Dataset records
........
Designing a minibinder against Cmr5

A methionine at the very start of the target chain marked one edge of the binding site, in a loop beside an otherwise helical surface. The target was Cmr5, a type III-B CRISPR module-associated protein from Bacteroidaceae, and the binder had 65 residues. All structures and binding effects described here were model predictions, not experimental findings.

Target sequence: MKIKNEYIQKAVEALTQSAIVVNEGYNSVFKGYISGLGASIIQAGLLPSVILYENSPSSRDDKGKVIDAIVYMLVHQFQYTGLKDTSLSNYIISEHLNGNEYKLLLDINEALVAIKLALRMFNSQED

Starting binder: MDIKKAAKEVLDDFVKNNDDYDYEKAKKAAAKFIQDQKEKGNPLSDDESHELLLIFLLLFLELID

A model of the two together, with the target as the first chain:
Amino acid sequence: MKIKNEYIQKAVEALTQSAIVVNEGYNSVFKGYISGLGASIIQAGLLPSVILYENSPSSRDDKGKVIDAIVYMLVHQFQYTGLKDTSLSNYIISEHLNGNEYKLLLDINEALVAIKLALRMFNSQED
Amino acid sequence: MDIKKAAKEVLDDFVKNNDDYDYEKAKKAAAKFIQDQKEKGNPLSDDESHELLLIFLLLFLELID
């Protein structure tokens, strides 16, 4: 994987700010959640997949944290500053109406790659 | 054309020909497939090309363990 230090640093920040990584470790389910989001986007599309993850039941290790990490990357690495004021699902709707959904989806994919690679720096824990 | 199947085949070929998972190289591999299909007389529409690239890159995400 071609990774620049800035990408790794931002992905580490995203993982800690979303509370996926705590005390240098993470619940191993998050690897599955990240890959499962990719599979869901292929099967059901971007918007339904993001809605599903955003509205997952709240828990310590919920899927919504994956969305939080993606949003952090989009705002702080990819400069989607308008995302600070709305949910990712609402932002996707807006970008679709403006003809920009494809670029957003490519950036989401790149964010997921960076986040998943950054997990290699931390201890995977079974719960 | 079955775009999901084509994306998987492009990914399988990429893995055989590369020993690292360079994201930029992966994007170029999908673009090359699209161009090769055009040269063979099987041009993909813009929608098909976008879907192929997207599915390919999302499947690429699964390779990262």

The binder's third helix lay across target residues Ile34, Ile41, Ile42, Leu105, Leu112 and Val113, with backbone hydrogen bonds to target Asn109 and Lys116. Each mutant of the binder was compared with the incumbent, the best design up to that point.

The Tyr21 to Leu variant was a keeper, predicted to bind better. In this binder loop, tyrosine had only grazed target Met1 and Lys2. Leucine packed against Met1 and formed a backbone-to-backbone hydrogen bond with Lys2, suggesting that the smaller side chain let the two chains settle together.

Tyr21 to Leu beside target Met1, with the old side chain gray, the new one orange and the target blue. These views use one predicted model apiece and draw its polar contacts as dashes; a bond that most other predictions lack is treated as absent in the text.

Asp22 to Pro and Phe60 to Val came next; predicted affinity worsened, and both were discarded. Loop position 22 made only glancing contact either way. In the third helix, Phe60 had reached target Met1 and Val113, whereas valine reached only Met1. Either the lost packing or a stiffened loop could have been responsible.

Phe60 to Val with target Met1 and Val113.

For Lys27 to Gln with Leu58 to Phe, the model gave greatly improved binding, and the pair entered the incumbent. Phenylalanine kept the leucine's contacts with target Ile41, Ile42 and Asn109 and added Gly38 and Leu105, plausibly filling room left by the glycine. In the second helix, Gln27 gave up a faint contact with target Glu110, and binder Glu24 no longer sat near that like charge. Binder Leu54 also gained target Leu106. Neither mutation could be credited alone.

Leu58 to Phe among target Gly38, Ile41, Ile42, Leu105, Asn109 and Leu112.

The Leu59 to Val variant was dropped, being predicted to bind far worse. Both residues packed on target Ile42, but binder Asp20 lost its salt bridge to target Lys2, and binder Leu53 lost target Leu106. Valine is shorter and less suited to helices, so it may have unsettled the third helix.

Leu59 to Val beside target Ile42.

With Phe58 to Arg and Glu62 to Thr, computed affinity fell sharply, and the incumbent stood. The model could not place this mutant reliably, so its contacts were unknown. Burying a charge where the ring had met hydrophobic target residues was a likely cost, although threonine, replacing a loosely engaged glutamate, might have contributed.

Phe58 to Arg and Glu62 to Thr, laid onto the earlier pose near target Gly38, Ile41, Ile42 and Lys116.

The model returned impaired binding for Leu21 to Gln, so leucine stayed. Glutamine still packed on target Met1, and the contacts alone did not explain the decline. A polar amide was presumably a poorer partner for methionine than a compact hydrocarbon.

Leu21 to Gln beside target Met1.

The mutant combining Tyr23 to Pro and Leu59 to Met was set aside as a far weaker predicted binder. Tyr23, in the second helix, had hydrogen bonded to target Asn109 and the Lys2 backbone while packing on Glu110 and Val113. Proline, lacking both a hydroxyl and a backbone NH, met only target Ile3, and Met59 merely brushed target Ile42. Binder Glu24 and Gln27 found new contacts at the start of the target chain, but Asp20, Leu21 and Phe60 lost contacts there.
........
▶ _What you will do_
Return the records in full, exactly as they read.

▶ _Response area_
Designing a minibinder against Cmr5

A methionine at the very start of the target chain marked one edge of the binding site, in a loop beside an otherwise helical surface. The target was Cmr5, a type III-B CRISPR module-associated protein from Bacteroidaceae, and the binder had 65 residues. All structures and binding effects described here were model predictions, not experimental findings.

Target sequence: MKIKNEYIQKAVEALTQSAIVVNEGYNSVFKGYISGLGASIIQAGLLPSVILYENSPSSRDDKGKVIDAIVYMLVHQFQYTGLKDTSLSNYIISEHLNGNEYKLLLDINEALVAIKLALRMFNSQED

Starting binder: MDIKKAAKEVLDDFVKNNDDYDYEKAKKAAAKFIQDQKEKGNPLSDDESHELLLIFLLLFLELID

A model of the two together, with the target as the first chain:
Amino acid sequence: MKIKNEYIQKAVEALTQSAIVVNEGYNSVFKGYISGLGASIIQAGLLPSVILYENSPSSRDDKGKVIDAIVYMLVHQFQYTGLKDTSLSNYIISEHLNGNEYKLLLDINEALVAIKLALRMFNSQED
Amino acid sequence: MDIKKAAKEVLDDFVKNNDDYDYEKAKKAAAKFIQDQKEKGNPLSDDESHELLLIFLLLFLELID
């Protein structure tokens, strides 16, 4: 994987700010959640997949944290500053109406790659 | 054309020909497939090309363990 230090640093920040990584470790389910989001986007599309993850039941290790990490990357690495004021699902709707959904989806994919690679720096824990 | 199947085949070929998972190289591999299909007389529409690239890159995400 071609990774620049800035990408790794931002992905580490995203993982800690979303509370996926705590005390240098993470619940191993998050690897599955990240890959499962990719599979869901292929099967059901971007918007339904993001809605599903955003509205997952709240828990310590919920899927919504994956969305939080993606949003952090989009705002702080990819400069989607308008995302600070709305949910990712609402932002996707807006970008679709403006003809920009494809670029957003490519950036989401790149964010997921960076986040998943950054997990290699931390201890995977079974719960 | 079955775009999901084509994306998987492009990914399988990429893995055989590369020993690292360079994201930029992966994007170029999908673009090359699209161009090769055009040269063979099987041009993909813009929608098909976008879907192929997207599915390919999302499947690429699964390779990262």

The binder's third helix lay across target residues Ile34, Ile41, Ile42, Leu105, Leu112 and Val113, with backbone hydrogen bonds to target Asn109 and Lys116. Each mutant of the binder was compared with the incumbent, the best design up to that point.

The Tyr21 to Leu variant was a keeper, predicted to bind better. In this binder loop, tyrosine had only grazed target Met1 and Lys2. Leucine packed against Met1 and formed a backbone-to-backbone hydrogen bond with Lys2, suggesting that the smaller side chain let the two chains settle together.

Tyr21 to Leu beside target Met1, with the old side chain gray, the new one orange and the target blue. These views use one predicted model apiece and draw its polar contacts as dashes; a bond that most other predictions lack is treated as absent in the text.

Asp22 to Pro and Phe60 to Val came next; predicted affinity worsened, and both were discarded. Loop position 22 made only glancing contact either way. In the third helix, Phe60 had reached target Met1 and Val113, whereas valine reached only Met1. Either the lost packing or a stiffened loop could have been responsible.

Phe60 to Val with target Met1 and Val113.

For Lys27 to Gln with Leu58 to Phe, the model gave greatly improved binding, and the pair entered the incumbent. Phenylalanine kept the leucine's contacts with target Ile41, Ile42 and Asn109 and added Gly38 and Leu105, plausibly filling room left by the glycine. In the second helix, Gln27 gave up a faint contact with target Glu110, and binder Glu24 no longer sat near that like charge. Binder Leu54 also gained target Leu106. Neither mutation could be credited alone.

Leu58 to Phe among target Gly38, Ile41, Ile42, Leu105, Asn109 and Leu112.

The Leu59 to Val variant was dropped, being predicted to bind far worse. Both residues packed on target Ile42, but binder Asp20 lost its salt bridge to target Lys2, and binder Leu53 lost target Leu106. Valine is shorter and less suited to helices, so it may have unsettled the third helix.

Leu59 to Val beside target Ile42.

With Phe58 to Arg and Glu62 to Thr, computed affinity fell sharply, and the incumbent stood. The model could not place this mutant reliably, so its contacts were unknown. Burying a charge where the ring had met hydrophobic target residues was a likely cost, although threonine, replacing a loosely engaged glutamate, might have contributed.

Phe58 to Arg and Glu62 to Thr, laid onto the earlier pose near target Gly38, Ile41, Ile42 and Lys116.

The model returned impaired binding for Leu21 to Gln, so leucine stayed. Glutamine still packed on target Met1, and the contacts alone did not explain the decline. A polar amide was presumably a poorer partner for methionine than a compact hydrocarbon.

Leu21 to Gln beside target Met1.

The mutant combining Tyr23 to Pro and Leu59 to Met was set aside as a far weaker predicted binder. Tyr23, in the second helix, had hydrogen bonded to target Asn109 and the Lys2 backbone while packing on Glu110 and Val113. Proline, lacking both a hydroxyl and a backbone NH, met only target Ile3, and Met59 merely brushed target Ile42. Binder Glu24 and Gln27 found new contacts at the start of the target chain, but Asp20, Leu21 and Phe60 lost contacts there.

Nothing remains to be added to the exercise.